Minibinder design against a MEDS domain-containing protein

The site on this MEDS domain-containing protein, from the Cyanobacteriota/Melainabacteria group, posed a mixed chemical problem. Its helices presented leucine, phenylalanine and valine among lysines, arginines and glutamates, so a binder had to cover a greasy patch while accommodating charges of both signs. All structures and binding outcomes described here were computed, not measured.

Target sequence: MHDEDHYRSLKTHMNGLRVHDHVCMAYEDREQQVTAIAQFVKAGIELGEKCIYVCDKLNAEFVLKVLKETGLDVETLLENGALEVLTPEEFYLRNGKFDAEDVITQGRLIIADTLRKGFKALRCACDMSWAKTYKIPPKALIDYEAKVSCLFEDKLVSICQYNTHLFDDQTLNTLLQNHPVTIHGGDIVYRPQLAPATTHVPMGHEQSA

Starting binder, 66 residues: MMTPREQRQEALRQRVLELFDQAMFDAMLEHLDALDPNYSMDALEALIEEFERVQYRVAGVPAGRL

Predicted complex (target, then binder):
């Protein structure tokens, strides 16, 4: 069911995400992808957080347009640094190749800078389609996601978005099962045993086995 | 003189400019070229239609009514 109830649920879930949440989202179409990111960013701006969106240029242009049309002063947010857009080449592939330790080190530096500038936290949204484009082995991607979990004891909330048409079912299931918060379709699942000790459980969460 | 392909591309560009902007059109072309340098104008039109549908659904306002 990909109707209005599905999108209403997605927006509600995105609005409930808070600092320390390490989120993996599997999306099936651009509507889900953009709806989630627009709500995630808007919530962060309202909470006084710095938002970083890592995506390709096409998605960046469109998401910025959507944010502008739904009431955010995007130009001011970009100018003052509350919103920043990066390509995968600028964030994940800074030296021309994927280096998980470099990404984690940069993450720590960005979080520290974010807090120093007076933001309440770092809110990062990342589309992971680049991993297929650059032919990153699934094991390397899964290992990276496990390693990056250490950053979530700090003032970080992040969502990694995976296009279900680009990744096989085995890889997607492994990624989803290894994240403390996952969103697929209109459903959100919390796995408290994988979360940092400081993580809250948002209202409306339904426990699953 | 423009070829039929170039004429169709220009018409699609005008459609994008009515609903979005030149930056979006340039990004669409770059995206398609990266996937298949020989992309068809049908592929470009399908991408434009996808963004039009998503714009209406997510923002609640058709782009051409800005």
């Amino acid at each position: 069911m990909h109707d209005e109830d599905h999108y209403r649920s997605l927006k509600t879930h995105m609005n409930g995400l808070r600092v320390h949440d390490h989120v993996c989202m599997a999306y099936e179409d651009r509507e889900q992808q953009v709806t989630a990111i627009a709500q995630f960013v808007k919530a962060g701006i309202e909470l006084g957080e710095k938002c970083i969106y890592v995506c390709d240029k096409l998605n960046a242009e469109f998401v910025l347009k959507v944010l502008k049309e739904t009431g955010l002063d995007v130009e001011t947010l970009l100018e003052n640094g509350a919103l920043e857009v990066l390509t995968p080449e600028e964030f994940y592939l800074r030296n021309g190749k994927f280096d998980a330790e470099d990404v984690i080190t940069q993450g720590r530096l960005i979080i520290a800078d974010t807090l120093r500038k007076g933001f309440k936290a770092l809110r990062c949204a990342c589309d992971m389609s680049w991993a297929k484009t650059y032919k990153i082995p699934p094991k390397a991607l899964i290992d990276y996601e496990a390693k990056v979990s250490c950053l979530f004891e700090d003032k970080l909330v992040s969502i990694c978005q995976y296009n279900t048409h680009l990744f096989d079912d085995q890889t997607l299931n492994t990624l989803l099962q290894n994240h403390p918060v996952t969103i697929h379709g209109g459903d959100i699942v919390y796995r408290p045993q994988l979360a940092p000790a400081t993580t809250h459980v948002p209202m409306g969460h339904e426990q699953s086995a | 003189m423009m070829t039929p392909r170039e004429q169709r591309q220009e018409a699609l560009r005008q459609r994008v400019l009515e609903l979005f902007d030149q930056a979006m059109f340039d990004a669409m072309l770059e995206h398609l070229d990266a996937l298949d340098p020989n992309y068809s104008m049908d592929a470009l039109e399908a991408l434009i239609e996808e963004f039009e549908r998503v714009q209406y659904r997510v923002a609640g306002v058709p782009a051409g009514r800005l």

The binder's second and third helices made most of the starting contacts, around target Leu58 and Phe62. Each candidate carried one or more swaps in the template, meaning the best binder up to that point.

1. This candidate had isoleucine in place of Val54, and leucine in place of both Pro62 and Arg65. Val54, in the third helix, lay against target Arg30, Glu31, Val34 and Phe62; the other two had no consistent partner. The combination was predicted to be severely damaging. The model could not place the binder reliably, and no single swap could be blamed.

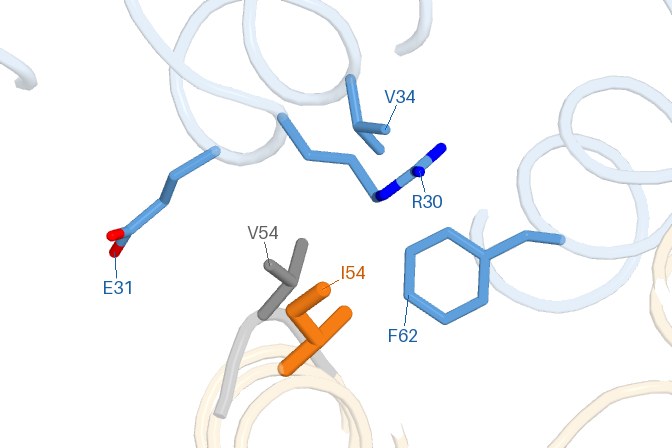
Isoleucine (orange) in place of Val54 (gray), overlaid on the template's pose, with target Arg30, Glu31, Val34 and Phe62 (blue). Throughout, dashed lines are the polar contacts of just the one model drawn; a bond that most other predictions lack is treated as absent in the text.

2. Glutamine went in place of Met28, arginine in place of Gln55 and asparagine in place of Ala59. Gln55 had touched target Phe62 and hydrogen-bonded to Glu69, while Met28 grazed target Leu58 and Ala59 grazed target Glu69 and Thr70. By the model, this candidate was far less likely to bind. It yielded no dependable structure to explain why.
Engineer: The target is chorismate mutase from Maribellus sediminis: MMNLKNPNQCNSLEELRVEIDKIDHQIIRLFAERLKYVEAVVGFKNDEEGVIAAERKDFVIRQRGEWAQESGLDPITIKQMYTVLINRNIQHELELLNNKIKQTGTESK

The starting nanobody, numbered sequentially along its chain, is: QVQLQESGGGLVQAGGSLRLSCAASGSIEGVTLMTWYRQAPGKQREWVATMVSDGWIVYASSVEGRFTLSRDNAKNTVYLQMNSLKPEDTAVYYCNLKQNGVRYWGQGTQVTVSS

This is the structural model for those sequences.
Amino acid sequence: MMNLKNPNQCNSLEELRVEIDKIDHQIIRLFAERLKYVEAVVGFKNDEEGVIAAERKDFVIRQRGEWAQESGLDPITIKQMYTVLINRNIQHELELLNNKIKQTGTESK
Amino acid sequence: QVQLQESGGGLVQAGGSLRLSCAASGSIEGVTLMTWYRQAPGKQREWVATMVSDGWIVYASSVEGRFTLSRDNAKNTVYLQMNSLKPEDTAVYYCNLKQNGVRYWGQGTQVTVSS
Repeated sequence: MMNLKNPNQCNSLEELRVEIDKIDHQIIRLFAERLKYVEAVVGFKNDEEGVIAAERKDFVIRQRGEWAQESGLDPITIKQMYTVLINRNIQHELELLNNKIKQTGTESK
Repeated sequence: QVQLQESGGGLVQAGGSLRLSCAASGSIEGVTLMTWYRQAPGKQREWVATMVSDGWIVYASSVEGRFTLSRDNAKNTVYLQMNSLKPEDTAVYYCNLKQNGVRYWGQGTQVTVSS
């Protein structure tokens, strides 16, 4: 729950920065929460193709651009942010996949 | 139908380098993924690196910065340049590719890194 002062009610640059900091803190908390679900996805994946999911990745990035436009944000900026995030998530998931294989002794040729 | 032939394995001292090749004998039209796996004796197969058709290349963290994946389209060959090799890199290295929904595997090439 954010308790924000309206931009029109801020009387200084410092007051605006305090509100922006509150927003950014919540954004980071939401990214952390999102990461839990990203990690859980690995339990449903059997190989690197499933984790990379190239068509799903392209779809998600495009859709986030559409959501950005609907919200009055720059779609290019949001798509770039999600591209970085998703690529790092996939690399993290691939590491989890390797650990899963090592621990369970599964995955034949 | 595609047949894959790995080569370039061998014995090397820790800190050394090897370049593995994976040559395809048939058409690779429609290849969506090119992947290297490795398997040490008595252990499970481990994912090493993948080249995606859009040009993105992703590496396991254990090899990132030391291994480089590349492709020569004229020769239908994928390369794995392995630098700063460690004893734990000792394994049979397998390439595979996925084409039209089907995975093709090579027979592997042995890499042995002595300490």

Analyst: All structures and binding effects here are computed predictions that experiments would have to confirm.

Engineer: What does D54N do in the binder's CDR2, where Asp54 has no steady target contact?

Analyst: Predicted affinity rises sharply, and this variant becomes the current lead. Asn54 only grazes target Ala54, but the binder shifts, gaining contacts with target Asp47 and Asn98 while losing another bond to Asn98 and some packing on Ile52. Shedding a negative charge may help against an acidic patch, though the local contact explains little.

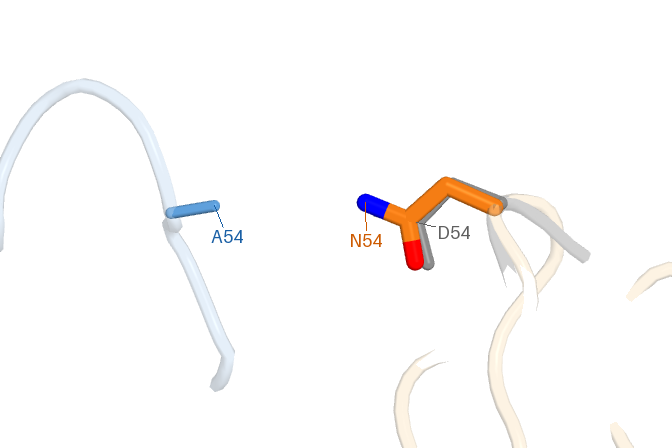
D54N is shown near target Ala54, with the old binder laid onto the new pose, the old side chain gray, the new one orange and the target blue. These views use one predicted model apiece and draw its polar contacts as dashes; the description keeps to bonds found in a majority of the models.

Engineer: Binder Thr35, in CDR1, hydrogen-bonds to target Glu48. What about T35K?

__________________________________________________

_Your goal_
Could you reproduce exactly the lines of the entries above, from the one with "The starting nanobody, numbered" through the one with "Analyst: All structures", and nothing else?

_Task response_
The starting nanobody, numbered sequentially along its chain, is: QVQLQESGGGLVQAGGSLRLSCAASGSIEGVTLMTWYRQAPGKQREWVATMVSDGWIVYASSVEGRFTLSRDNAKNTVYLQMNSLKPEDTAVYYCNLKQNGVRYWGQGTQVTVSS

This is the structural model for those sequences.
Amino acid sequence: MMNLKNPNQCNSLEELRVEIDKIDHQIIRLFAERLKYVEAVVGFKNDEEGVIAAERKDFVIRQRGEWAQESGLDPITIKQMYTVLINRNIQHELELLNNKIKQTGTESK
Amino acid sequence: QVQLQESGGGLVQAGGSLRLSCAASGSIEGVTLMTWYRQAPGKQREWVATMVSDGWIVYASSVEGRFTLSRDNAKNTVYLQMNSLKPEDTAVYYCNLKQNGVRYWGQGTQVTVSS
Repeated sequence: MMNLKNPNQCNSLEELRVEIDKIDHQIIRLFAERLKYVEAVVGFKNDEEGVIAAERKDFVIRQRGEWAQESGLDPITIKQMYTVLINRNIQHELELLNNKIKQTGTESK
Repeated sequence: QVQLQESGGGLVQAGGSLRLSCAASGSIEGVTLMTWYRQAPGKQREWVATMVSDGWIVYASSVEGRFTLSRDNAKNTVYLQMNSLKPEDTAVYYCNLKQNGVRYWGQGTQVTVSS
């Protein structure tokens, strides 16, 4: 729950920065929460193709651009942010996949 | 139908380098993924690196910065340049590719890194 002062009610640059900091803190908390679900996805994946999911990745990035436009944000900026995030998530998931294989002794040729 | 032939394995001292090749004998039209796996004796197969058709290349963290994946389209060959090799890199290295929904595997090439 954010308790924000309206931009029109801020009387200084410092007051605006305090509100922006509150927003950014919540954004980071939401990214952390999102990461839990990203990690859980690995339990449903059997190989690197499933984790990379190239068509799903392209779809998600495009859709986030559409959501950005609907919200009055720059779609290019949001798509770039999600591209970085998703690529790092996939690399993290691939590491989890390797650990899963090592621990369970599964995955034949 | 595609047949894959790995080569370039061998014995090397820790800190050394090897370049593995994976040559395809048939058409690779429609290849969506090119992947290297490795398997040490008595252990499970481990994912090493993948080249995606859009040009993105992703590496396991254990090899990132030391291994480089590349492709020569004229020769239908994928390369794995392995630098700063460690004893734990000792394994049979397998390439595979996925084409039209089907995975093709090579027979592997042995890499042995002595300490």

Analyst: All structures and binding effects here are computed predictions that experiments would have to confirm.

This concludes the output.